An Ancient Architectural Idea, Reconsidered in Biological Terms

South Asian cities have long grappled with heat. For centuries, builders responded with the jaali—an ornately perforated stone or timber screen that shades interiors, channels airflow, and reduces the felt temperature of a room without consuming a watt of electricity. It is a quietly elegant solution that predates air conditioning by millennia.

Today, those cities face a problem of a different scale. New Delhi, like many South Asian megacities, has recorded a 60% increase in so-called "danger-level" heat-stress hours over the 28 years to 2019, according to climate data analysed in a new study published in Energy and Buildings. Meanwhile, the reflexive response, installing more air conditioning,accelerates the very emissions driving the heat. It is a feedback loop that is difficult to break with conventional materials.

A team of researchers at Newcastle University, led by Kumar Biswajit Debnath and colleagues including Natalia Pynirtzi, Jane Scott, Colin Davie, and Ben Bridgens, has proposed a way to break it. Their concept, called the bio-jaali, replaces traditional sandstone with mycelium-based composites (MBCs)—a material grown by cultivating fungal root networks through agricultural waste. The result is a lightweight, biodegradable panel that can be formed into the intricate geometries a jaali demands.

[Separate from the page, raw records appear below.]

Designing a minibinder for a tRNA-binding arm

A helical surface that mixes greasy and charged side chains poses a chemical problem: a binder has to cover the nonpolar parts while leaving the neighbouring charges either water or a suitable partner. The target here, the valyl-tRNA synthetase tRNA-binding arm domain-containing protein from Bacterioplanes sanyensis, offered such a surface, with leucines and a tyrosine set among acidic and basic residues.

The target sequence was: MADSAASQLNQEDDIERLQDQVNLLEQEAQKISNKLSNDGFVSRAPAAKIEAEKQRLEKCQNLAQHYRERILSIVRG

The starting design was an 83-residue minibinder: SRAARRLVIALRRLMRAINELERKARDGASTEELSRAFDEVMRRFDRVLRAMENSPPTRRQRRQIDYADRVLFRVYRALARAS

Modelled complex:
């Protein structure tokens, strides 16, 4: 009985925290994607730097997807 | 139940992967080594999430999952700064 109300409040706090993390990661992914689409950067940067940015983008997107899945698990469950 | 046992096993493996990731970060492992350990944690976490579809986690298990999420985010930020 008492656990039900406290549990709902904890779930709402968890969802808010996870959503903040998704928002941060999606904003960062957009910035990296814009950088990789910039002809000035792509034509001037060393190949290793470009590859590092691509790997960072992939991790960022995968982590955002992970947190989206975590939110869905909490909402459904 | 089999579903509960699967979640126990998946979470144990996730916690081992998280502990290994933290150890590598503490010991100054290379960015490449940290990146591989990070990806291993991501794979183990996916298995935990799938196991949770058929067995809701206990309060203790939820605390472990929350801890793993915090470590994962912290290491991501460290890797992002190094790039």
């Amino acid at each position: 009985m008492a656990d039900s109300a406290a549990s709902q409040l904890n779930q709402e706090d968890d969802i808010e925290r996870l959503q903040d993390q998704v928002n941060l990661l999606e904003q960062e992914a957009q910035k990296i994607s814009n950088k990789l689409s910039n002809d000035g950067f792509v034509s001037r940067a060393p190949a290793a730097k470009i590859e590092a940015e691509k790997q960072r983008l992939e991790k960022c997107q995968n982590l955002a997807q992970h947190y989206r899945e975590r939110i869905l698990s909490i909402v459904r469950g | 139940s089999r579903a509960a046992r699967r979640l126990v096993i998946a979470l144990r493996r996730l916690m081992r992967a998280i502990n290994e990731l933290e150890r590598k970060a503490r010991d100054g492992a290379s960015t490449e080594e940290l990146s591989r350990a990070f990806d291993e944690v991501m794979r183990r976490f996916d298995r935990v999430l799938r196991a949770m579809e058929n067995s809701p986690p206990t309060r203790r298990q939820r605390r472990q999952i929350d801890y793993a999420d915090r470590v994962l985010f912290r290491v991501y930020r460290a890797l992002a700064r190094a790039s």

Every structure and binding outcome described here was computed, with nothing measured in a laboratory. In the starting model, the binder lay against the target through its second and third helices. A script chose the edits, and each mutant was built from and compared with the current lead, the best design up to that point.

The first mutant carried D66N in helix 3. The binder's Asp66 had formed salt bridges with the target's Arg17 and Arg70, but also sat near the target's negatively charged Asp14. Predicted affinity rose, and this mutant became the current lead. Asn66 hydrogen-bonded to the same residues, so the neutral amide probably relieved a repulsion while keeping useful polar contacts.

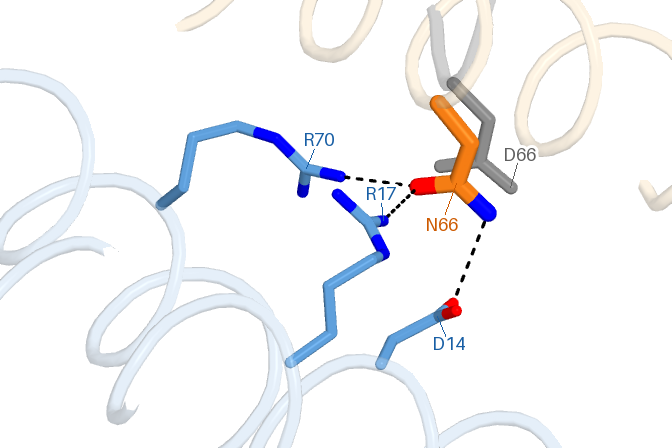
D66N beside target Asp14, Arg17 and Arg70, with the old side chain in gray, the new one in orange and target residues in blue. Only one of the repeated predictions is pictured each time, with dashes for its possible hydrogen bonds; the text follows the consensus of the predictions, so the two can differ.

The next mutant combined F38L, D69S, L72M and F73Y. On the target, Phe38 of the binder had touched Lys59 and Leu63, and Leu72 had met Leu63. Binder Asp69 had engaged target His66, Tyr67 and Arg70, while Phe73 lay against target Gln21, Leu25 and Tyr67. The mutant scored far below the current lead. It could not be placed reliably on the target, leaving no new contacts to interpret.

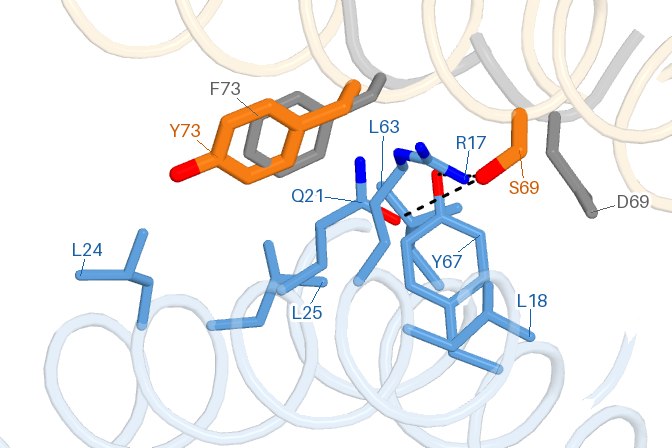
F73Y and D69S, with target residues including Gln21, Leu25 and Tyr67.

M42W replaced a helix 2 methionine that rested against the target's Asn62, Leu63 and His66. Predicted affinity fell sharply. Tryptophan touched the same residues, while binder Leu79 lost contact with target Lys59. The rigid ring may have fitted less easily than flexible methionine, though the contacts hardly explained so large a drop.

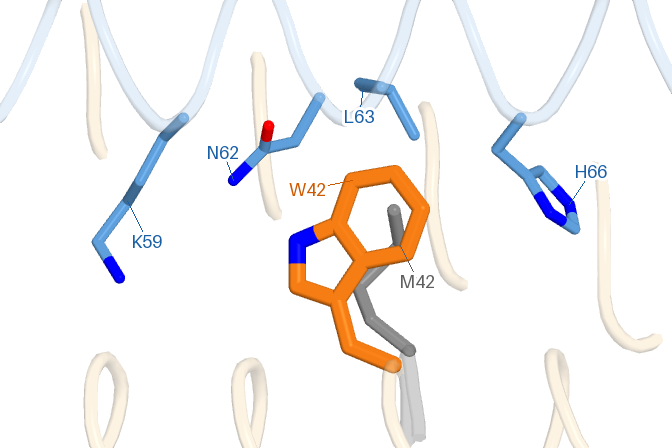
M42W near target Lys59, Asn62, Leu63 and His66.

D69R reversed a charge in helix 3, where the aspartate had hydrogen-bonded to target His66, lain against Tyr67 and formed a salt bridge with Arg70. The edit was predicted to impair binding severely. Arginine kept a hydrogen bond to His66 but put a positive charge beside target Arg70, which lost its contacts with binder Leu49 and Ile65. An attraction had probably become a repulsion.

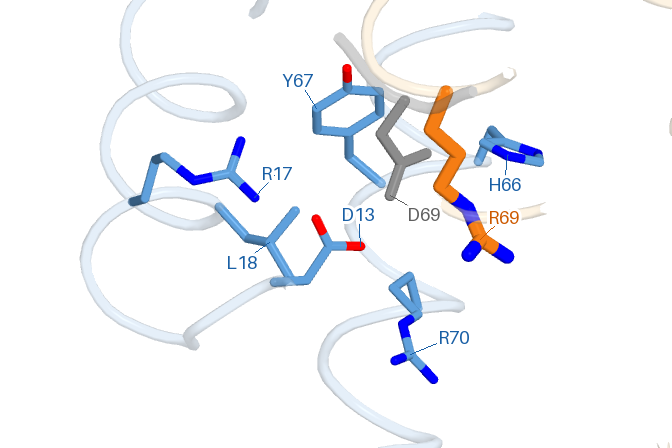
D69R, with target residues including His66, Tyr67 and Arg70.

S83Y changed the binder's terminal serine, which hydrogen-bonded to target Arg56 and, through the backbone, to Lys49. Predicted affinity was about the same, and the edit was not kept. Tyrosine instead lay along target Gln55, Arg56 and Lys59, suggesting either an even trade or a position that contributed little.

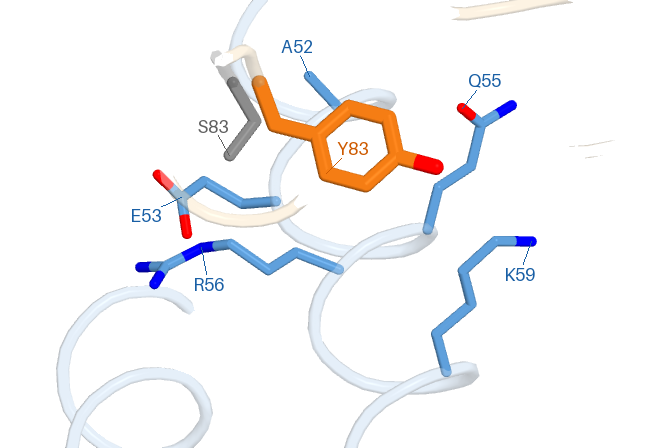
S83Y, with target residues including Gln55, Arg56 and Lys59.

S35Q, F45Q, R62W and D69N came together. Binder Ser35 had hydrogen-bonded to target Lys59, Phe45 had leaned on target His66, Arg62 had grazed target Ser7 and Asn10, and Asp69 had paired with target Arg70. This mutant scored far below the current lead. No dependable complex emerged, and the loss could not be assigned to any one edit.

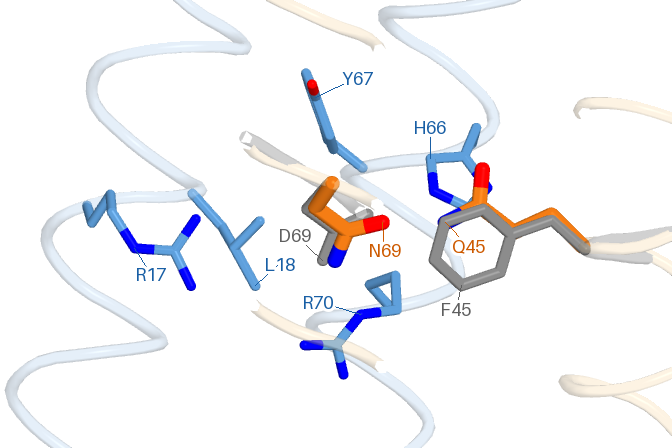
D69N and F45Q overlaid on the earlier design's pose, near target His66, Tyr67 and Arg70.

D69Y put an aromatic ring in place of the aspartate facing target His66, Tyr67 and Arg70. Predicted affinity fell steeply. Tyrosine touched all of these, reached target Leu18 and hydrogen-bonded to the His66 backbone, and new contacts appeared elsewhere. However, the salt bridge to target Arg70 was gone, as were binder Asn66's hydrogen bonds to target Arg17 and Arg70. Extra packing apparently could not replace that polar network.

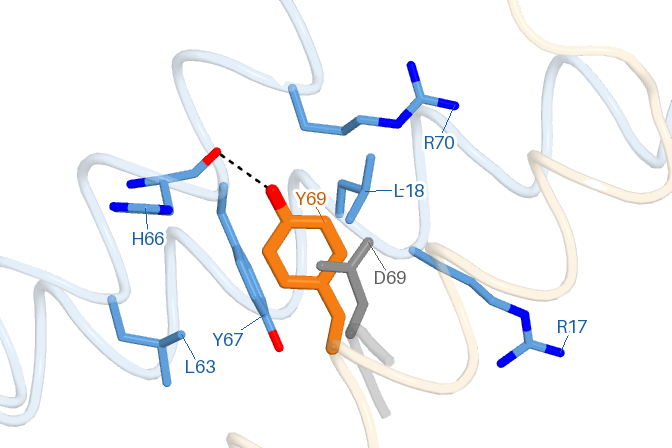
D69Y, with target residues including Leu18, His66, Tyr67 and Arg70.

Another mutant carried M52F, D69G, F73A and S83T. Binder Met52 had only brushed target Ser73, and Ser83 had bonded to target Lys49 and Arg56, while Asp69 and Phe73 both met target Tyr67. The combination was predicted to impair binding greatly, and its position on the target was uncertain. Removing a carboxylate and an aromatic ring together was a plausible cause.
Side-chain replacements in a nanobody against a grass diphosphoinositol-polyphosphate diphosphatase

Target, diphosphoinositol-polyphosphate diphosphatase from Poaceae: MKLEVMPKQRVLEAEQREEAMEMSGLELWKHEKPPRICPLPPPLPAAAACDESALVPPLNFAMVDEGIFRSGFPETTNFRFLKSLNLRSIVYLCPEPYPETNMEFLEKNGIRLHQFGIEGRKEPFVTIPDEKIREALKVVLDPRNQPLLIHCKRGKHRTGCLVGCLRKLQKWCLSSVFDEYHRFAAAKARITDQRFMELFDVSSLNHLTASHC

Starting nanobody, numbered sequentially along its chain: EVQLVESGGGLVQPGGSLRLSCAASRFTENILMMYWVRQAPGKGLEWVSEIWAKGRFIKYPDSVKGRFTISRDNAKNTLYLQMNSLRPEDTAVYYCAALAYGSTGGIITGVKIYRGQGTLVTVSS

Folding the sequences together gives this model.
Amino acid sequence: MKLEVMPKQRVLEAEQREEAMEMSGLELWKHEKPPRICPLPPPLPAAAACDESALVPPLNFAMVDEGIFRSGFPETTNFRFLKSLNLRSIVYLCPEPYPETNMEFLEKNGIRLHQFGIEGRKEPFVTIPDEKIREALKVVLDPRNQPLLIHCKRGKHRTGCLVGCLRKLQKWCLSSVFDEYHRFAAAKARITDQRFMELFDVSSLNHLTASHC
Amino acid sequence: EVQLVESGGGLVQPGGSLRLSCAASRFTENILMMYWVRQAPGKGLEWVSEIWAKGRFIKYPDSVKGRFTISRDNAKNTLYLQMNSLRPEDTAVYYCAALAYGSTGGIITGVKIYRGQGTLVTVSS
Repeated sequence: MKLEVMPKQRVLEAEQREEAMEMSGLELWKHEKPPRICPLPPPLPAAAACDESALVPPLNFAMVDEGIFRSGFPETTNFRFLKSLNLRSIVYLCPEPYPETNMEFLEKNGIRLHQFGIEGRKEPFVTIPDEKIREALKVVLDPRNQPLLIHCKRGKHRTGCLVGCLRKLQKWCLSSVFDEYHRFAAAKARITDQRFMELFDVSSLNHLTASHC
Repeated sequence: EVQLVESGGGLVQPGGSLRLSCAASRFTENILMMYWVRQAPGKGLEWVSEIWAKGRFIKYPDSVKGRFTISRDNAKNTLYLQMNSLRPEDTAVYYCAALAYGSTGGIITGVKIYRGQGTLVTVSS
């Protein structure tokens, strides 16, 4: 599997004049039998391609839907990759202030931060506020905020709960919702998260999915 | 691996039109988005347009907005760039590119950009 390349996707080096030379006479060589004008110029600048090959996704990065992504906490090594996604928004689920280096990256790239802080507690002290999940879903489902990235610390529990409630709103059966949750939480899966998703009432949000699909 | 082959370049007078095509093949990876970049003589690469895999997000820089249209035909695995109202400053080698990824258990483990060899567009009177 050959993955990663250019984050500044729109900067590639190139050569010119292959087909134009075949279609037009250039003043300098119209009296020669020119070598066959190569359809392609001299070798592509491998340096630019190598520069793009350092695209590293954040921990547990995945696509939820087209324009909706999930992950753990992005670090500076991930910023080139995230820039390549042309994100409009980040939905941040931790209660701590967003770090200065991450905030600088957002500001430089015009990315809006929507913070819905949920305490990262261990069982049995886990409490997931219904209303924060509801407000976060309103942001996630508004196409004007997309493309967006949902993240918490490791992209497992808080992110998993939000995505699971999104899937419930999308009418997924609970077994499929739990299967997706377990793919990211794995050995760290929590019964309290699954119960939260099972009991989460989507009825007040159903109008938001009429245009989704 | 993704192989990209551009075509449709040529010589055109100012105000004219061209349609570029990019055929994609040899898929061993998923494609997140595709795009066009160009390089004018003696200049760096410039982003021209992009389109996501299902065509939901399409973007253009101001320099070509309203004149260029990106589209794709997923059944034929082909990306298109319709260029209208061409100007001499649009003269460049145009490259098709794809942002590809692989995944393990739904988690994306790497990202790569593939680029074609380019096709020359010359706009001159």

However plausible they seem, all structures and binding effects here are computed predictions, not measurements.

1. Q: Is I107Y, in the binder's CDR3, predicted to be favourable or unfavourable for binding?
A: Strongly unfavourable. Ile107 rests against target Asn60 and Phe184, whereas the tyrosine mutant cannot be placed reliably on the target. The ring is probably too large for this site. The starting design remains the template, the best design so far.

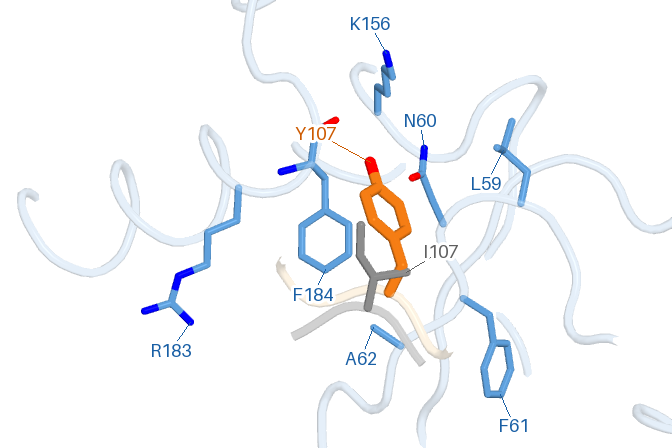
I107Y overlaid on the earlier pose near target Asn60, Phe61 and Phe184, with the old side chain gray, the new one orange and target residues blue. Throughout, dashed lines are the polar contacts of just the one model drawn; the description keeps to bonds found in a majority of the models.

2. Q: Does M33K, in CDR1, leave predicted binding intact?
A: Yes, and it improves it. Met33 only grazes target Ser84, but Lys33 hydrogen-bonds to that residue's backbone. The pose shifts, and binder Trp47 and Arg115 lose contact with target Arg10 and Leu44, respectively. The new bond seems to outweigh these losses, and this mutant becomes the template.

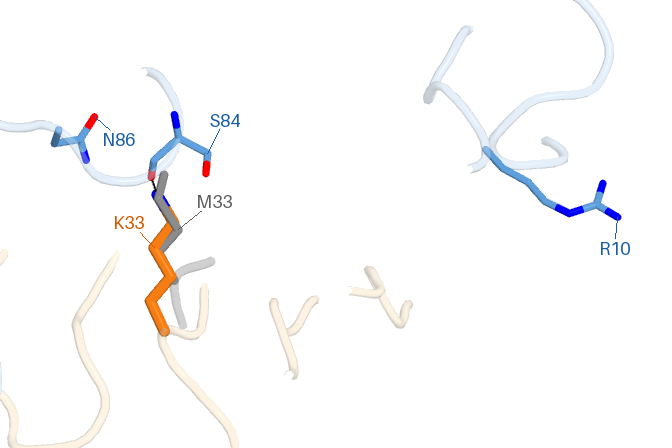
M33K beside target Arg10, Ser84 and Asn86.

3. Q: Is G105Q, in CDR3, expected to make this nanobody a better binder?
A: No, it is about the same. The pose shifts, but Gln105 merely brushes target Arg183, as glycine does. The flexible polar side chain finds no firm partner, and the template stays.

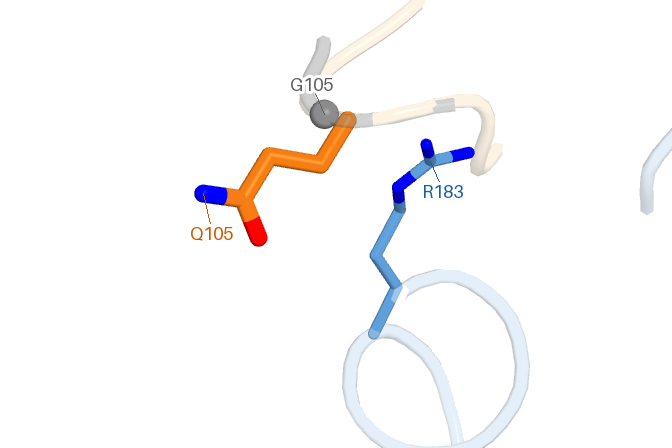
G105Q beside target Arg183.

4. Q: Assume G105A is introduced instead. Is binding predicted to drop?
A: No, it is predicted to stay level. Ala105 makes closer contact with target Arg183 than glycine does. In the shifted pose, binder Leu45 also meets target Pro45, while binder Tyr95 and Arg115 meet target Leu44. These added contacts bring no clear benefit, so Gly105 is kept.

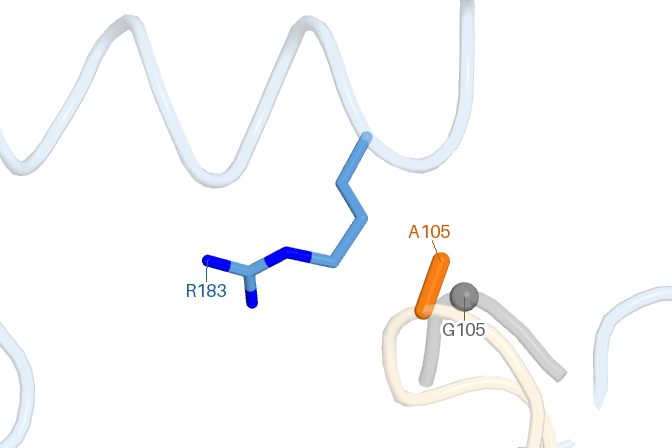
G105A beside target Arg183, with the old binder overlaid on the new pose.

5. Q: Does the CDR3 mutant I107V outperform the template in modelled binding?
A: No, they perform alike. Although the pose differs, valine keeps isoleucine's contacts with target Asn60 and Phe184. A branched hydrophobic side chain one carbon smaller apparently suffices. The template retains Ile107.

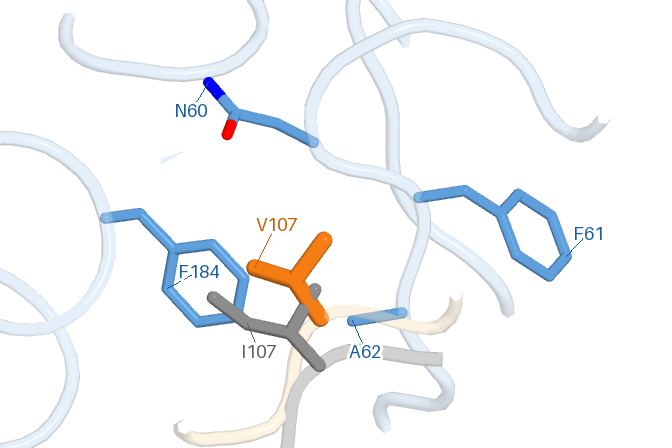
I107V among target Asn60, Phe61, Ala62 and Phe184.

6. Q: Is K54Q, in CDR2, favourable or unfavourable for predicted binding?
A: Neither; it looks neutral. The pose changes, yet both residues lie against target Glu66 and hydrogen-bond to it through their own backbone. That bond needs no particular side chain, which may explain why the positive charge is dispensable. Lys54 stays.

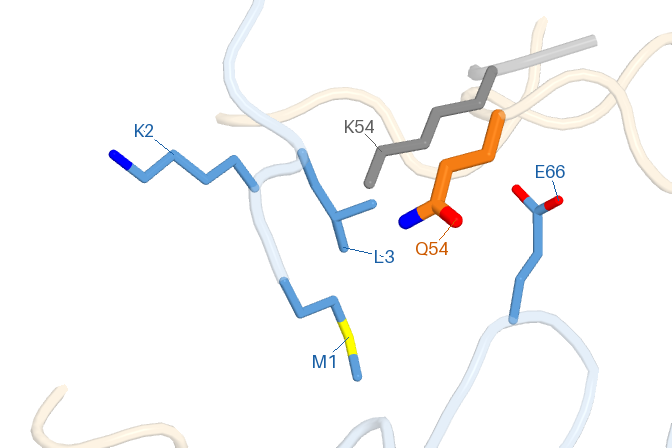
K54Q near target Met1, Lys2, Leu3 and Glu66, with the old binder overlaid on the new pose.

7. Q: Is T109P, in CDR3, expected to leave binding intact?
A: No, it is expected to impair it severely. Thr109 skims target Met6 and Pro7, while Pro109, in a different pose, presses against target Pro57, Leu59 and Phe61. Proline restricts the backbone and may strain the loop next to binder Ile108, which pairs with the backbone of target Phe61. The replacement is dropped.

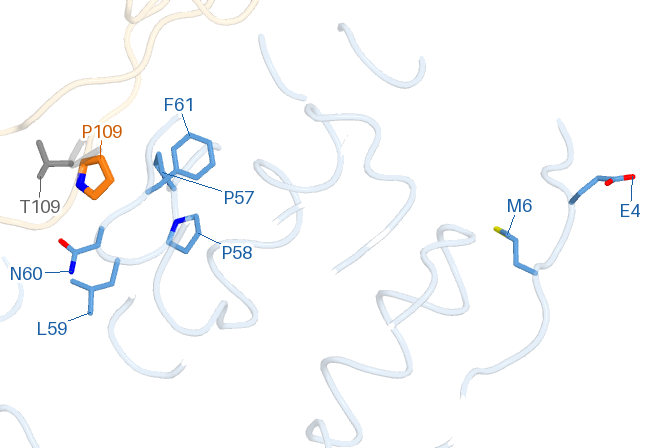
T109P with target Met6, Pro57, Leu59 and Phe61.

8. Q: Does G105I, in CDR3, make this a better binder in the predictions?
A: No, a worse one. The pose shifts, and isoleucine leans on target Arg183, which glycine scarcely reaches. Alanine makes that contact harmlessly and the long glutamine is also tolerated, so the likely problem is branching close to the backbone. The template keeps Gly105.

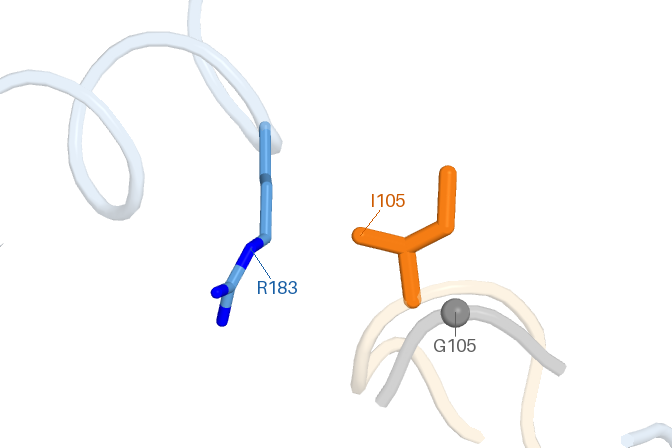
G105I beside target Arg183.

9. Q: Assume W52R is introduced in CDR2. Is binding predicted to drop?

What Mycelium Brings to the Wall

Mycelium, the thread-like root structure of fungi, can be grown into rigid composite panels by colonising a substrate such as crop residue or sawdust. Once heat-treated to halt growth, the material becomes structurally stable. The broader potential of such mycelium-based materials for construction has attracted growing research interest, and this study adds a specific and quantifiable claim to that body of work.

The key property here is hygroscopicity, the ability to absorb and release moisture. The MBC panels tested by the Newcastle team absorbed up to 17.2% of their own weight in moisture during cyclic humidity tests, while their physical dimensions changed by less than 3%. That stability matters. A material that swells and warps under humid conditions cannot reliably serve as a façade element. The fact that MBCs passed this test suggests they are genuinely suited to the hot, seasonally humid climate of northern India.

That moisture absorption also drives evaporative cooling. As water evaporates from the panel surface, it removes heat from the surrounding air—the same principle that makes a damp cloth feel cool. In a façade application, this translates into a passive cooling effect that requires no energy input.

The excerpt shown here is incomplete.